The pilgrimage aims to provide an experience that combines faith with social justice as the pilgrims learn about the experiences of Black people and Black Catholics. The hope is the pilgrims will return to their communities “to further conversations and create activities within our faith context” that can be shared and used by peers, according to the archdiocese website.

Brenda Fincher (Courtesy of Holy Spirit Parish)
J.C. Santos (Courtesy of Our Lady of Guadalupe School)

J.C. Santos, a seventh-grade religion/Missionary Discipleship Institute teacher at Our Lady of Guadalupe School in West Seattle, said he is “really passionate about” civil rights and the pilgrimage “sounded like it would be impactful, not just to the way I teach, but to me personally to grow.”

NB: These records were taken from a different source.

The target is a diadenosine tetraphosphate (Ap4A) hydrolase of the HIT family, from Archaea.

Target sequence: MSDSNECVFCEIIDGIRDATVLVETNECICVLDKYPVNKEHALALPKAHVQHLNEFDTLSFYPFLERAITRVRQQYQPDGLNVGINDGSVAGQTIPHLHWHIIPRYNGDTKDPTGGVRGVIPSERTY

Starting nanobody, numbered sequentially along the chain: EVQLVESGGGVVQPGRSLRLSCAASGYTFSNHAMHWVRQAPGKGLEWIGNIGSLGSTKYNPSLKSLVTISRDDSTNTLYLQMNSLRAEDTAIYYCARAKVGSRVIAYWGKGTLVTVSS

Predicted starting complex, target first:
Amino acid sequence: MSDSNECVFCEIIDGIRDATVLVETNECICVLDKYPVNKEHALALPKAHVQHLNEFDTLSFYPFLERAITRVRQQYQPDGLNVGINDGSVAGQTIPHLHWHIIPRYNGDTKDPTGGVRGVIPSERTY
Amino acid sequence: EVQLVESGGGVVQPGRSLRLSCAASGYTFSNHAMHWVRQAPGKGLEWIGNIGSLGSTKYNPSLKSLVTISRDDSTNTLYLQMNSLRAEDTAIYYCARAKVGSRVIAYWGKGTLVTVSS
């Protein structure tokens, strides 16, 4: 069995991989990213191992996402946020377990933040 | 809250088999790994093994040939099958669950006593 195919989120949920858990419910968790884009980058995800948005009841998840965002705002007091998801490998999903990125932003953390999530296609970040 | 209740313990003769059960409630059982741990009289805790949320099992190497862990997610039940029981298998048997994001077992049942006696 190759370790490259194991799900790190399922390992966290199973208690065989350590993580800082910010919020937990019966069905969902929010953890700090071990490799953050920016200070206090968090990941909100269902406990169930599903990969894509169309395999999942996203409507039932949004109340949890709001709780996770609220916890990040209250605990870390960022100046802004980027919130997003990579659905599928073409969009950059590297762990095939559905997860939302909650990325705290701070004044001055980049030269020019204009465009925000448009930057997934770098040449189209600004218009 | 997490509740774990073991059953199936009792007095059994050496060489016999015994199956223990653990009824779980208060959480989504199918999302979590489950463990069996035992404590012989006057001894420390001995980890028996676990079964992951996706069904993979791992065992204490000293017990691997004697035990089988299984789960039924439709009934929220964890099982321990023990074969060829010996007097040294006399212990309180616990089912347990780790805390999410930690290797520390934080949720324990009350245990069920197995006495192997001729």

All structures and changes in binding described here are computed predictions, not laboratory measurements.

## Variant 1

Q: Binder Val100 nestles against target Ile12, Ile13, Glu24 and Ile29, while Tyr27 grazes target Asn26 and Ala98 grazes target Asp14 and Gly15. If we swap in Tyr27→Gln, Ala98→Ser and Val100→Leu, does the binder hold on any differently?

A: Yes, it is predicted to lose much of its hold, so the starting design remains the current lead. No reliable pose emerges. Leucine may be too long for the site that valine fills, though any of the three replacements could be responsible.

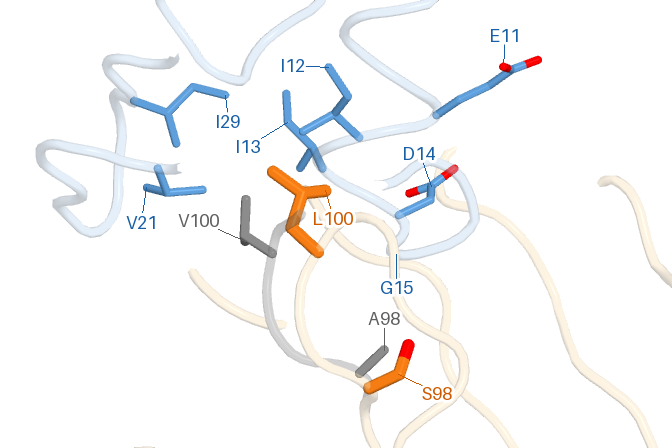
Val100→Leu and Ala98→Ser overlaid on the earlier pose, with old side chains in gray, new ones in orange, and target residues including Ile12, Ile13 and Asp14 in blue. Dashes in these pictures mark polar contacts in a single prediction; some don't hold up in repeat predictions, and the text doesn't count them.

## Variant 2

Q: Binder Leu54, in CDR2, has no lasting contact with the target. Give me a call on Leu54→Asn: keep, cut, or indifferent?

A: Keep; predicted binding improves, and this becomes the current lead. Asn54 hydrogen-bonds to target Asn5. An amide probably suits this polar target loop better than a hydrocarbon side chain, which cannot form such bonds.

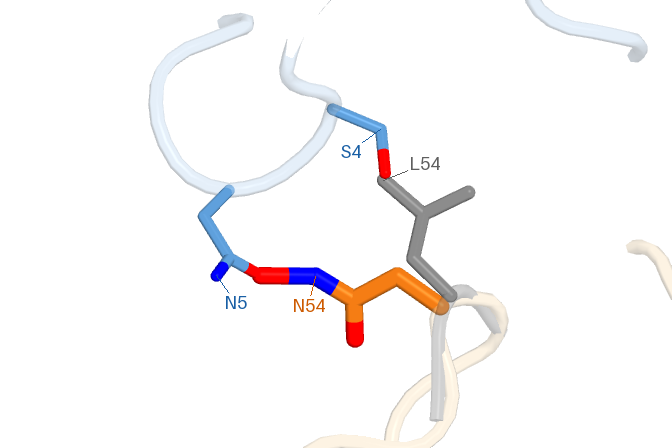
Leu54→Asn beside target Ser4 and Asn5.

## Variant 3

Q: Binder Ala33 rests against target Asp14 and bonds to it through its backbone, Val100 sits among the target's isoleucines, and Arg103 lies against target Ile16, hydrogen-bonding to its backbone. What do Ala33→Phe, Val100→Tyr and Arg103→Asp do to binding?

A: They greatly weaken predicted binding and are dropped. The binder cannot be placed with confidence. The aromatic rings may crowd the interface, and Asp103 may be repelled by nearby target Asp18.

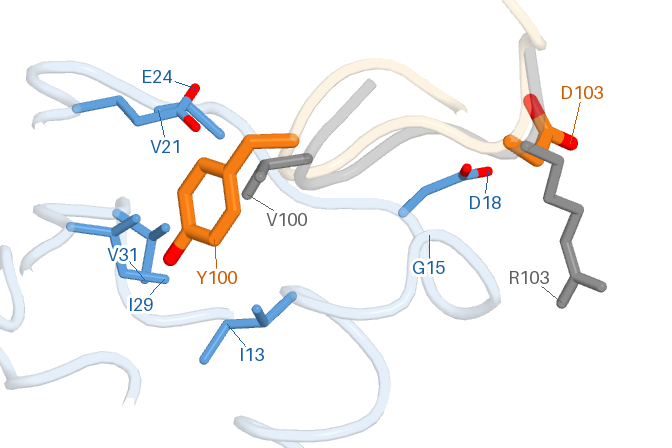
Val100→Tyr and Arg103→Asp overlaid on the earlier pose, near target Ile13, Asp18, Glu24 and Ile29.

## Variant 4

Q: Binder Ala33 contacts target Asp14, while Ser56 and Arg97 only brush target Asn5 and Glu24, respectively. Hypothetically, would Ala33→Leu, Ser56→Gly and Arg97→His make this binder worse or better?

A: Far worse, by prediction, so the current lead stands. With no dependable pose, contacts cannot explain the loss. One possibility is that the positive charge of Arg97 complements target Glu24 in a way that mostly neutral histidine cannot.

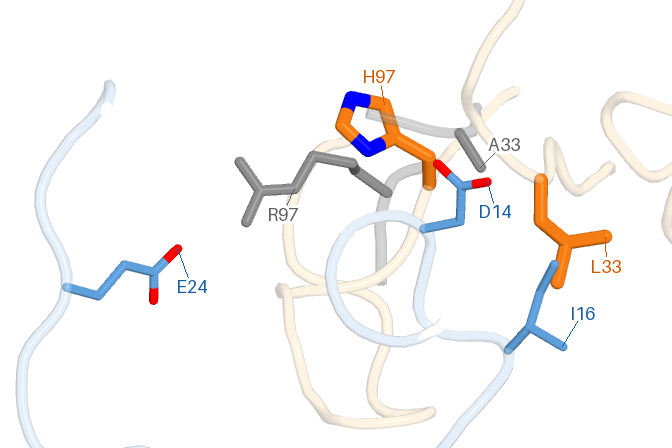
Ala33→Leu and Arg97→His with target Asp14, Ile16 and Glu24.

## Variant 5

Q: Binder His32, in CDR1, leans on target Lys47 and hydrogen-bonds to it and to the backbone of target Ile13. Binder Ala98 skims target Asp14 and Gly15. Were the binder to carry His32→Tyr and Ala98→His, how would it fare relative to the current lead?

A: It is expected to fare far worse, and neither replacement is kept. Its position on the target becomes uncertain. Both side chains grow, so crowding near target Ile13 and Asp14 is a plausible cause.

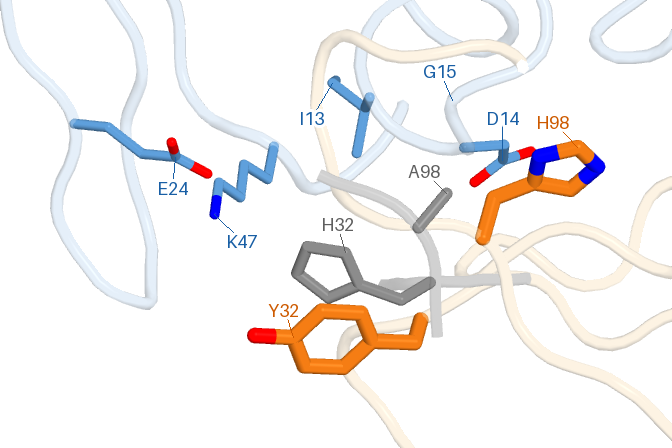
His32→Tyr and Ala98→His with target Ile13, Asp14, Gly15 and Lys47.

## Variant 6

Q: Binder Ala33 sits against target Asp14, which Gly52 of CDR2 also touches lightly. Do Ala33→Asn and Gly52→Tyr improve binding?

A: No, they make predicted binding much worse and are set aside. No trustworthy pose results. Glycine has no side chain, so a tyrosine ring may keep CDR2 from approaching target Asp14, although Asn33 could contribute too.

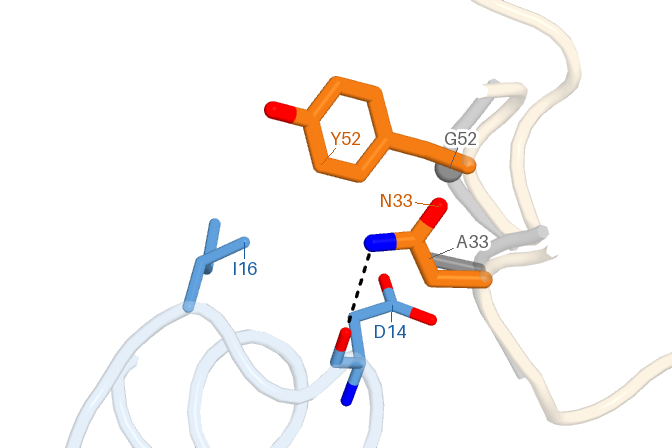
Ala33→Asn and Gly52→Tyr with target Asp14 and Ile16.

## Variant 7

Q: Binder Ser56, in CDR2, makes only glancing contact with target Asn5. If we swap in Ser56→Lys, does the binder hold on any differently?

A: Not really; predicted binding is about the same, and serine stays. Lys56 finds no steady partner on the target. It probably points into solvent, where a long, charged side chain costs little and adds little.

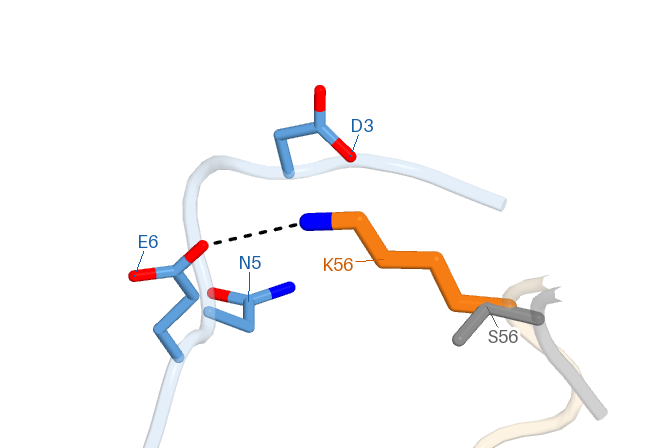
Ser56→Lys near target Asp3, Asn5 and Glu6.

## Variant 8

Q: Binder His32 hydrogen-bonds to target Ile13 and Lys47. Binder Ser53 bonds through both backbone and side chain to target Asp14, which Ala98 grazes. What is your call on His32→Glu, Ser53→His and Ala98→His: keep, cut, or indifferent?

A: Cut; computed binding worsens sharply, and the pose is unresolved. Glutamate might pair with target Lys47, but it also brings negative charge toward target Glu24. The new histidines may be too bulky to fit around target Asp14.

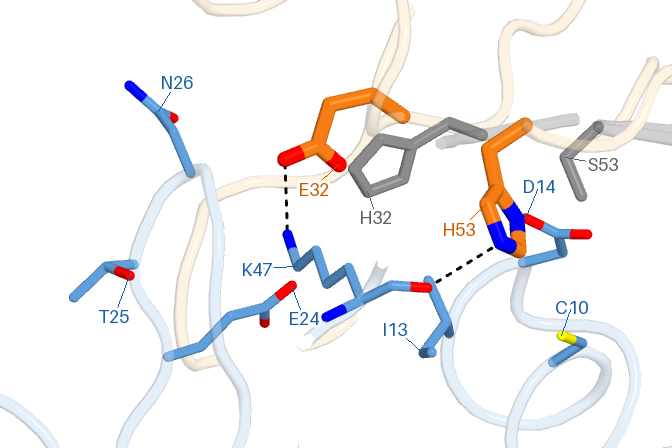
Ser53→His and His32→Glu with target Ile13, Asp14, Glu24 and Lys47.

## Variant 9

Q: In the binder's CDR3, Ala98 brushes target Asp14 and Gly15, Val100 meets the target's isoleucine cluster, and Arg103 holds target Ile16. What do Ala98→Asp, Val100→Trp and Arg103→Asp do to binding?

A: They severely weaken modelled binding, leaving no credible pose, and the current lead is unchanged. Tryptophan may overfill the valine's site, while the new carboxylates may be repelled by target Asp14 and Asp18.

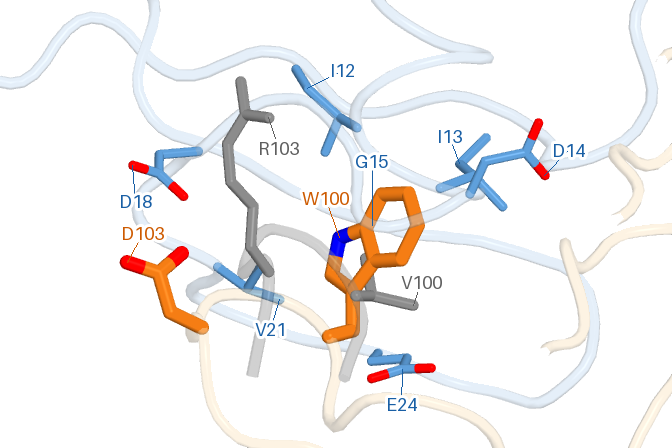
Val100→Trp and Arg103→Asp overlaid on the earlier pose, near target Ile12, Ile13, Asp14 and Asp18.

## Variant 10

Santos also has a deep passion for Catholic social teaching, and said his students spent a couple of months in the just-ended school year studying those teachings.

“How we’re called to live out (our faith) in society is one of the most tangible ways we can follow Jesus in our lives,” Santos said. “It’s kind of the lightning bolt that energizes me to be a Catholic.”

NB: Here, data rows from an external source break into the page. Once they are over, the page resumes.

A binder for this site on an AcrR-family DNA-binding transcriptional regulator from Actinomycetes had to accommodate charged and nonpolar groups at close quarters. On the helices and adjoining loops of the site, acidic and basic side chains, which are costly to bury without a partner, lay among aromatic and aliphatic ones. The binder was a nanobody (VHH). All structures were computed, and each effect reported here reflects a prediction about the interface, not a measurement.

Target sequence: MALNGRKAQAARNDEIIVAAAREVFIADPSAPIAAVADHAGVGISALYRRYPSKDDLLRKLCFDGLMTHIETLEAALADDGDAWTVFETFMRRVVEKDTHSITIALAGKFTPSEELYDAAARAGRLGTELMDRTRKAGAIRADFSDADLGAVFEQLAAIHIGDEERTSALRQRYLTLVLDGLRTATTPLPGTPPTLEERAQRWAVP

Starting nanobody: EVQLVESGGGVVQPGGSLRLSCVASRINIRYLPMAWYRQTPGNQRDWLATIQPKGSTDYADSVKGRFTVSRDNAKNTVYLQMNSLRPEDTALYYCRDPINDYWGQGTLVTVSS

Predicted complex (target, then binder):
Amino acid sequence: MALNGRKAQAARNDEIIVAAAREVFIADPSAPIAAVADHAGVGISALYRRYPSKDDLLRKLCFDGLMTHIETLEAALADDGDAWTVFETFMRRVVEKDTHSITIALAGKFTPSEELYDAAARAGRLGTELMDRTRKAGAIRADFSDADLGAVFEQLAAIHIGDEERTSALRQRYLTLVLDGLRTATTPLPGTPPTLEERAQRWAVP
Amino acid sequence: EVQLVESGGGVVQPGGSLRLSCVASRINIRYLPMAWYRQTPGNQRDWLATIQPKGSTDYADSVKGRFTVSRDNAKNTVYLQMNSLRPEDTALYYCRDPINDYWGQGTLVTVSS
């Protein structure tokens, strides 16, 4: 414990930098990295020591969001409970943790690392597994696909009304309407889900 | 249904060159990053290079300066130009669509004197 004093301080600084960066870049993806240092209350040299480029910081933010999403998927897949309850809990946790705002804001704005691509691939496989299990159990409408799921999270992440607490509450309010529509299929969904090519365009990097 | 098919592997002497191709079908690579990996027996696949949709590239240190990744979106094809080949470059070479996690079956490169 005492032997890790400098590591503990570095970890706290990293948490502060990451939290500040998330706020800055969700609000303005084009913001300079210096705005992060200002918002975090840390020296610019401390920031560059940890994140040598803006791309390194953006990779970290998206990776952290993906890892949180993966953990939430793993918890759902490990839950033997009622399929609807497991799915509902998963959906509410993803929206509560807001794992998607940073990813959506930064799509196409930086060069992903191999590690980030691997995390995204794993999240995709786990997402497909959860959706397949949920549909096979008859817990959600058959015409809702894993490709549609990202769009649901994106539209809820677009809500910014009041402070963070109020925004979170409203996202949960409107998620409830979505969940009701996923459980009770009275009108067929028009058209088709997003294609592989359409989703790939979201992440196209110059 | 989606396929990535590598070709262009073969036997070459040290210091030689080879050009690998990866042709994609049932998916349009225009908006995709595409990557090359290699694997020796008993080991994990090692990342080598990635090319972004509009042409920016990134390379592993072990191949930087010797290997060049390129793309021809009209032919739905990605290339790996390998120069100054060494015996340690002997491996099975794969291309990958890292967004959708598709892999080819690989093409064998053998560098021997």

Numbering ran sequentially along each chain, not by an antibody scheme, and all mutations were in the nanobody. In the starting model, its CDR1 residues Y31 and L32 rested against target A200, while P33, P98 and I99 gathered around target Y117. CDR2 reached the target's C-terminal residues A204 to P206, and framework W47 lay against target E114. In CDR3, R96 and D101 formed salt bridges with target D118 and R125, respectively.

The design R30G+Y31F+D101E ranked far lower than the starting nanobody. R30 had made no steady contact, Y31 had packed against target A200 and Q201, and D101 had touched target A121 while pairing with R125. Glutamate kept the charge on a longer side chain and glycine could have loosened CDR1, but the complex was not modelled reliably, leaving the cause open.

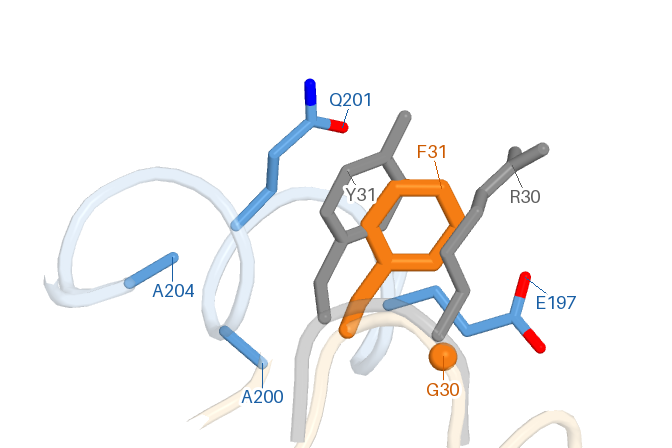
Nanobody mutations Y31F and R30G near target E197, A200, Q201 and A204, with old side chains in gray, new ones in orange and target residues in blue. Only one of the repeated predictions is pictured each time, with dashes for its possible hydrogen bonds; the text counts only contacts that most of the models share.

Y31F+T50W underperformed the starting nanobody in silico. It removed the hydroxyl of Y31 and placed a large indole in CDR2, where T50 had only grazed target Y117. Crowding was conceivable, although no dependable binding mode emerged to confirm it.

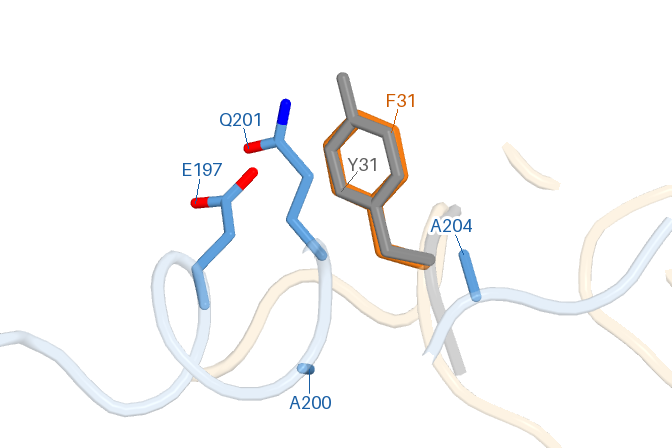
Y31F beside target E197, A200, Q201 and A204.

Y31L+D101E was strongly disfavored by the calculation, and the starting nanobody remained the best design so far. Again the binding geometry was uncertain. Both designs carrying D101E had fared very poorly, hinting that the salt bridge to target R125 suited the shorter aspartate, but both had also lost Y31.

Learning history at key sites

The pilgrimage group was provided with reading materials by Father Simon Kim, the pilgrimage leader, and met for two online sessions before departing on Juneteenth — the federal holiday celebrating June 19, 1865, the day the U.S. Army arrived to enforce the 1863 Emancipation Proclamation, finally freeing 250,000 enslaved people in Texas.

Participants in the Archdiocese of Seattle’s civil rights pilgrimage will visit key sites in the history of slavery and the Civil Rights Movement. (Photo illustration: Selena Abounader)

After the pilgrims arrived in New Orleans, which was a major center of the slave trade, they attended Mass and visited the Whitney Plantation, which was a working plantation that used slave labor for more than 200 years. 

“That kind of chokes me up just thinking about it,” Fincher said of the plantation. She advised the group “to be ready for crying from me” during the pilgrimage.

After driving to Montgomery, Alabama, the pilgrims will visit several key sites, including:

Continuing on to Selma, Alabama, the pilgrims will walk across the Edmund Pettus Bridge, where in 1965 police beat civil rights protesters who were marching to demand voting rights for Black Americans, in what came to be known as “Bloody Sunday.”

The pilgrims will return to New Orleans for their last two days, attending Sunday Mass at Blessed Sacrament – St. Joan of Arc Parish before returning to Seattle June 24.

Fincher said she is most looking forward to walking across the Edmund Pettus Bridge and attending Mass at a Black Catholic church in New Orleans.

“I’ve been to Black Baptist churches. I’ve never been to Black Catholic churches,” she said.

Santos also was looking forward to visiting the Edmund Pettus Bridge and other sites he has only experienced by seeing them on a screen.

“I tend to get really affected by these sorts of experiences,” Santos said.

Fincher said she is interested to see how the pilgrimage experience will change her. She hopes to return home with more knowledge to help educate people in the church about the realities of racism and “more testimonies to give people … so they may want to go themselves.” 

Santos, who is a member of the Life, Justice and Peace Commission at Our Lady of Guadalupe Parish, hopes to continue the conversation after he returns from the pilgrimage.

Catholics, Santos said, “pride ourselves on … universal acceptance of everyone. All walks of life are welcome in our church, so I think civil rights is a great place to look at where in our history that type of inclusion has been a struggle for groups of people, particularly Black Americans.”

“I think it’s integral to our faith to give it a good, honest look,” he added.